Convergence was slower for this model compared to Section 9.2, so the number of iterations was increased to 40,000. Plotting the jagsfit object shows that uncertainty about predicted catch increases sharply over the forecast years. The future forecasts use annual population growth rates that are drawn randomly from the normal distribution. This makes clear how little can be said about population size or trends, even a couple of years into the future.

We can now plot the observed catches, augmented by the predicted catch vector and lines representing lower and upper 95% credible intervals (Kéry and Schaub 2011). The quantile() function provides the 0.025 and 0.975 quantiles from the vector of retained MCMC updates (draws from the posterior distribution). The ylim plot option allows us to scale the y-axis to accommodate all four series.

par(mfcol=c(1,1)) # Return to default of 1 panel
year.seq <- seq(1:length(C))
lower <- upper <- length(C)
for (y in 1:length(C)){
  lower[y] <- quantile(jagsfit$BUGSoutput$sims.list$C.est[,y], 0.025)
  upper[y] <- quantile(jagsfit$BUGSoutput$sims.list$C.est[,y], 0.975)
} #y
min.y <- min(C[1:n.years],jagsfit$BUGSoutput$mean$C.est, lower)
max.y <- max(C[1:n.years],jagsfit$BUGSoutput$mean$C.est, upper)
plot(year.seq, C, ylab="Survey Catch", xlab="Year",
     ylim = c(min.y, max.y))

points(year.seq, jagsfit$BUGSoutput$mean$C.est, type="l", col="red")
points(year.seq, lower, type="l", lty="dashed")
points(year.seq, upper, type="l", lty="dashed")

The observed catches should generally fall within the 95% credible intervals. As in Section 9.2, the red line for predicted catch has a smoother trajectory than the individual catches. How many years into the future would you be confident in predicting the population trend?

9.3 Exercises

  1. For the linear model (Section 9.1), compare the probability of a positive mean growth rate (p.pos) for sigma.lambda=0.02 (default) and 0.01, using ten simulation trials at each level.

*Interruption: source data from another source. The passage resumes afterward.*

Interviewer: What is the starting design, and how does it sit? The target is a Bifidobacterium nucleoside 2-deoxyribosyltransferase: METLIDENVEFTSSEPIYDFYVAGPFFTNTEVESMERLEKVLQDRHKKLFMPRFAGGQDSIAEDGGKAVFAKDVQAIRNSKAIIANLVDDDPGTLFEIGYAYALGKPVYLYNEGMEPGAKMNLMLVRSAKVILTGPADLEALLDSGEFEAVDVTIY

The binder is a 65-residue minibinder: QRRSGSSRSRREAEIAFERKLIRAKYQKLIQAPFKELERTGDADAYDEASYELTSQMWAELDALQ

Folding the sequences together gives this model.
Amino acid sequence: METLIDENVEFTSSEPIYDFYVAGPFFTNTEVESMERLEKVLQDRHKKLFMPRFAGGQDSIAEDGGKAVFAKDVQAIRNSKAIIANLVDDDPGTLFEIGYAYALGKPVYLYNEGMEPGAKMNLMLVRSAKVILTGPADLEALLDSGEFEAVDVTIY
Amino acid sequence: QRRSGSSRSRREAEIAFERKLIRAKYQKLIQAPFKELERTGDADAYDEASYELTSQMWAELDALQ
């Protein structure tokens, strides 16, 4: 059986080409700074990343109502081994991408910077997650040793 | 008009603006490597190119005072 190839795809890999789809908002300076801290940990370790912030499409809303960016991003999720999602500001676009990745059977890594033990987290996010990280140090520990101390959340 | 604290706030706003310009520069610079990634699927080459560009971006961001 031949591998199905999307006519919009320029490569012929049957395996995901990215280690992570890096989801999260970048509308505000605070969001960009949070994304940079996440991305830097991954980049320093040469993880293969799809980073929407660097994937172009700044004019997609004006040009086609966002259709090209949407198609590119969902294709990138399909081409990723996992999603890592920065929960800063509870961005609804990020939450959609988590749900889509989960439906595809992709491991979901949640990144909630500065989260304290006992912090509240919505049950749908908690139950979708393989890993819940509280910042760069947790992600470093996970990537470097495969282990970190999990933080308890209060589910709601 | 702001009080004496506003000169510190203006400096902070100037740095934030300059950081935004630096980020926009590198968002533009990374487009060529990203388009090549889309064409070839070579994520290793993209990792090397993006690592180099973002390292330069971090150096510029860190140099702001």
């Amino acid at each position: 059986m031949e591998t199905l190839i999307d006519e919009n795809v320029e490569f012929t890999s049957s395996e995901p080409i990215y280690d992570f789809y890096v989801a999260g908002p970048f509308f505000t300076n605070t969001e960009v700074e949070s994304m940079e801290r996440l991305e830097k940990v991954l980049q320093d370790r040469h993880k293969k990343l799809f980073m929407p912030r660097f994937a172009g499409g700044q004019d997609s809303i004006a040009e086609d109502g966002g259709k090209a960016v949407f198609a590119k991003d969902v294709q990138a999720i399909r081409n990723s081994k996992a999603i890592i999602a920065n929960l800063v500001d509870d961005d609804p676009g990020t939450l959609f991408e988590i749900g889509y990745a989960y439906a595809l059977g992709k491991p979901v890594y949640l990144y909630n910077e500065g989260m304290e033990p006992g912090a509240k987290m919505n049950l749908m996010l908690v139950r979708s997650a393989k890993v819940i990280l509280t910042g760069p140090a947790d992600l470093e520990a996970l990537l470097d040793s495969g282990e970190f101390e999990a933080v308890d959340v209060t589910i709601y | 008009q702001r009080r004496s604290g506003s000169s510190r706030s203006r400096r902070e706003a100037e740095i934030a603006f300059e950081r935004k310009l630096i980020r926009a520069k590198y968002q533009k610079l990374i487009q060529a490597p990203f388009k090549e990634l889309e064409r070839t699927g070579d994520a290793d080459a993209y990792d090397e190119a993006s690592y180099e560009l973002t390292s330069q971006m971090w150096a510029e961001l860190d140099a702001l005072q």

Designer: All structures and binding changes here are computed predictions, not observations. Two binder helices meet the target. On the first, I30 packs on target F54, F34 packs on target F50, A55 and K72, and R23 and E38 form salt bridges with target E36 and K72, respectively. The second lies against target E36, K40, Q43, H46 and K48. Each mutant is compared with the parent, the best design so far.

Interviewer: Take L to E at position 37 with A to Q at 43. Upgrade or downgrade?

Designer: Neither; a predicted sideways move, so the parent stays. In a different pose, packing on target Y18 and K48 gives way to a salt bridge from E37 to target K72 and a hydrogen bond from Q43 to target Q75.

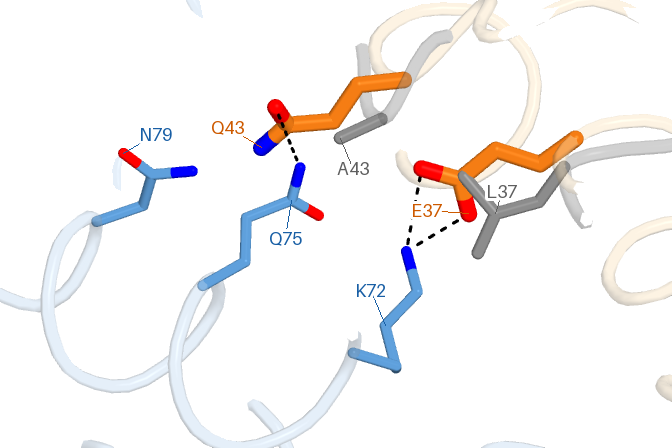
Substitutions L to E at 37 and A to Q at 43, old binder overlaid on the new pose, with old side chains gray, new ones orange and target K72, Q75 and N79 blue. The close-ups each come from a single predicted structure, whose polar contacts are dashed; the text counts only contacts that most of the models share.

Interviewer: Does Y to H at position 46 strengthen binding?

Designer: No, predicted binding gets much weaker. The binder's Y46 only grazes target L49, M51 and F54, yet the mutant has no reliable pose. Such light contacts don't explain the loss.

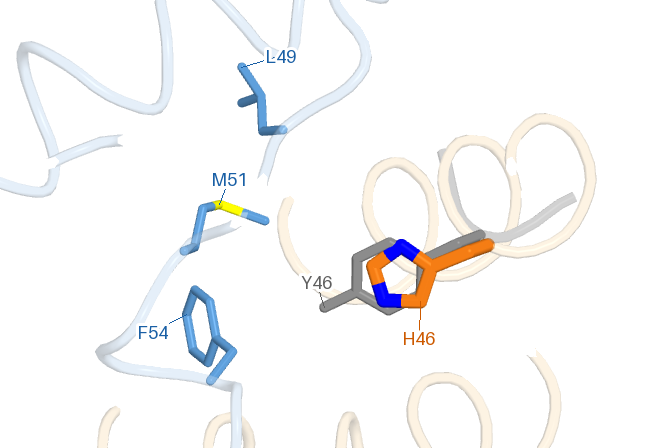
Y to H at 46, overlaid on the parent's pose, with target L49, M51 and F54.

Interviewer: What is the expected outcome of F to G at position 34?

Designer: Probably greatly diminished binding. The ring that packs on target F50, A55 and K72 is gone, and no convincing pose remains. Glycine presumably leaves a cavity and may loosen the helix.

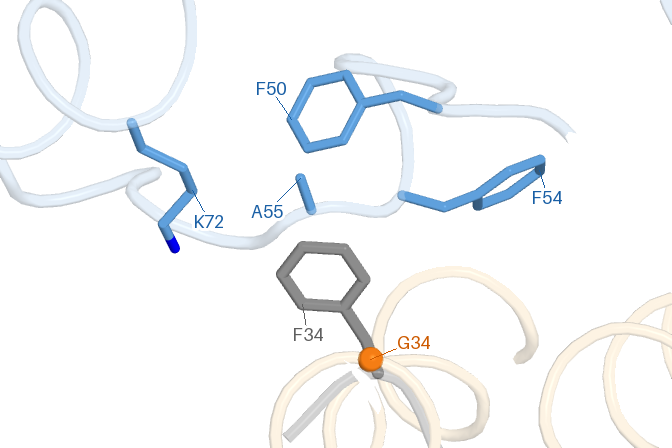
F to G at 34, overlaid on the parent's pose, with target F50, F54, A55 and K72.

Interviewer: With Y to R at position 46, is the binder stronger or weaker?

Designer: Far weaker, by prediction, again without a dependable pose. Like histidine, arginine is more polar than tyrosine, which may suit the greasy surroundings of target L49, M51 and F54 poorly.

  2. For the exponential growth model (Section 9.2), use simulation to determine the approximate level for observation error where p.pos would typically (e.g., 8 of 10) exceed 90%.

  3. For the exponential growth model that includes forecasting (Section 9.2.1), compare a sequence of estimates for p.increase (probability that predicted catch in final year exceeds year one) for mean population growth rates of 1.02 and 1.05.

References

Kéry, M., and M. Schaub. 2011. Bayesian Population Analysis using WinBUGS: A Hierarchical Perspective1st edition. Academic Press, Boston.
Pregler, K. C., R. D. Hanks, E. S. Childress, N. P. Hitt, D. J. Hocking, B. H. Letcher, T. Wagner, and Y. Kanno. 2019. State-space analysis of power to detect regional brook trout population trends over time. Canadian Journal of Fisheries and Aquatic Sciences 76(11):2145–2155.